Wednesday, May 13, 2009

Fear Part II: Nothing to Report

I remember the first time I was aware that I was acting like a news junkie. On 9/11, I was glued to the news just like everyone else at work. Since we didn't have TV's at work, those with radios tuned in to various frequencies and everyone else bounced from news or network website to another. When new information was released someone would shout it down the hall, or IM updates from office to office. Pooling our resources allowed us to create an instant update network with those at work, our friends and family around the country, etc. It meant that we could access information collectively, and that made us feel better in the wake of fear and destruction.

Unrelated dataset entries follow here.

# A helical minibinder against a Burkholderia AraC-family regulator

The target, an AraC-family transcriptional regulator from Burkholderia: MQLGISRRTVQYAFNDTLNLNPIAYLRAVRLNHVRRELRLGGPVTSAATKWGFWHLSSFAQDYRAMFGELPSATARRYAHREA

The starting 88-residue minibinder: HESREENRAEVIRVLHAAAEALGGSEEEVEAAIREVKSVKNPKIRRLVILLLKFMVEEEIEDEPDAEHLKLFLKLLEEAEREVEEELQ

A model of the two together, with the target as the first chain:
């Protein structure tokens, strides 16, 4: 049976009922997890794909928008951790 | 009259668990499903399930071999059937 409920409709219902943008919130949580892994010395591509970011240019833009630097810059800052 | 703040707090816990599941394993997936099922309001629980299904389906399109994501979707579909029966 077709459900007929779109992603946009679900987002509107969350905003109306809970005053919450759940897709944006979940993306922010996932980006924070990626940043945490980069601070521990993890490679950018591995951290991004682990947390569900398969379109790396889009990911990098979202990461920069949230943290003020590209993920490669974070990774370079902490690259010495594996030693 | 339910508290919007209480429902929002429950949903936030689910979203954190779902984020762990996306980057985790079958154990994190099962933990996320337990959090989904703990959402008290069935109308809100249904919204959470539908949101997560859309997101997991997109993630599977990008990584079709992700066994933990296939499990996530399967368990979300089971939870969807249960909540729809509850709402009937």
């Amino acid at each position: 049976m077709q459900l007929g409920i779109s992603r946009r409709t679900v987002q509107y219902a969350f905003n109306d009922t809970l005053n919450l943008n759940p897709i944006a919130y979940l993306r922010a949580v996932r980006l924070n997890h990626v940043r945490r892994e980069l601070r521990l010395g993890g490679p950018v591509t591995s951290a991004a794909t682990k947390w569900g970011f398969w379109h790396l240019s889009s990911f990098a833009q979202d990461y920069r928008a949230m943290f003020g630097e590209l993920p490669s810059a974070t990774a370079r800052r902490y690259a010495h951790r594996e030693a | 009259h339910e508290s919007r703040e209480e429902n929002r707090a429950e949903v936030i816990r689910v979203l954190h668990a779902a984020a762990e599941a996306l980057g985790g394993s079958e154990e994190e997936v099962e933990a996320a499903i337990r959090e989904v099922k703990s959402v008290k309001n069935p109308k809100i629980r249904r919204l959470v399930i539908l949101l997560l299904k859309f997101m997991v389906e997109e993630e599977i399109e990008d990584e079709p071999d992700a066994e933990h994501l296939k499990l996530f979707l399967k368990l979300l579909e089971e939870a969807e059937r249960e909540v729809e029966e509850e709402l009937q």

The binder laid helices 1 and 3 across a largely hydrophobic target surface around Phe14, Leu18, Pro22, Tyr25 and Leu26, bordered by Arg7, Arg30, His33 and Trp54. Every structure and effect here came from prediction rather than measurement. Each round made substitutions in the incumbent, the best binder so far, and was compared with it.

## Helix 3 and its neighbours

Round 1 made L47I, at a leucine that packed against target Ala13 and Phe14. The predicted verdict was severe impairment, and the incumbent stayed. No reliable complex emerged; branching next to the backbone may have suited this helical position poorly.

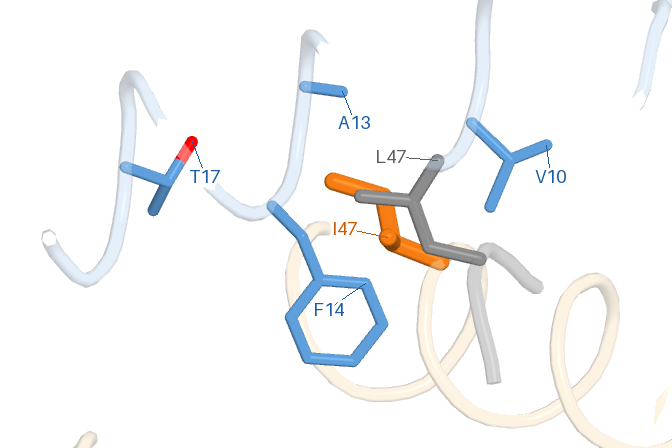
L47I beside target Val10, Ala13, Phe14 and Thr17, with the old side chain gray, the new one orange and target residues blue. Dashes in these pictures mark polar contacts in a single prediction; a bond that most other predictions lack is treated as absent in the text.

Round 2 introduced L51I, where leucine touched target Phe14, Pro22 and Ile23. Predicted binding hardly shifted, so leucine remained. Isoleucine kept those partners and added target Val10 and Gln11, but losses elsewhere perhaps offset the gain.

I'm sure I'd scoured for news in this fashion before, but it was the first time I was actively conscious of the fact. Since then, I think our whole society has made this action permanent; we've institutionalized the need for instant news, even if it's no real news at all. When I was younger, something incredibly important had to be going on for the news to break into our regularly scheduled programming: an assassination attempt, an earthquake with serious casualties, etc. The news anchor would use their most serious and concerned voice as they gave us the details. They told us who had died, how many might be homeless, what the damage estimates were, and how to check on loved ones or where to contact folks about relief efforts. They waited until they had some information so they didn't waste our time...or cause needless panic.

These days we can't just watch the news and listen to the nice anchor-folk tell us about what's going on. We have to add news crawls at the bottom of the screen, giving us every trivial fact possible about the topic at hand, or recapping what was just said. We get endless updates about inane details of Britney or Lindsay's lives and news break-ins about the latest house fire in Southern California...just in case it turns into the next great SoCal wildfire. We watch an airport tarmac, waiting for the arrival of the President because somewhere along the line, we developed not only the right to know everything about everyone instantly, but the need. And we can only hear news from pretty people. It seems every network is racing to find a buxom beauty to draw us in while reading from a teleprompter. Does anyone else remember when anchors were chosen because they seemed trustworthy, intelligent, and approachable?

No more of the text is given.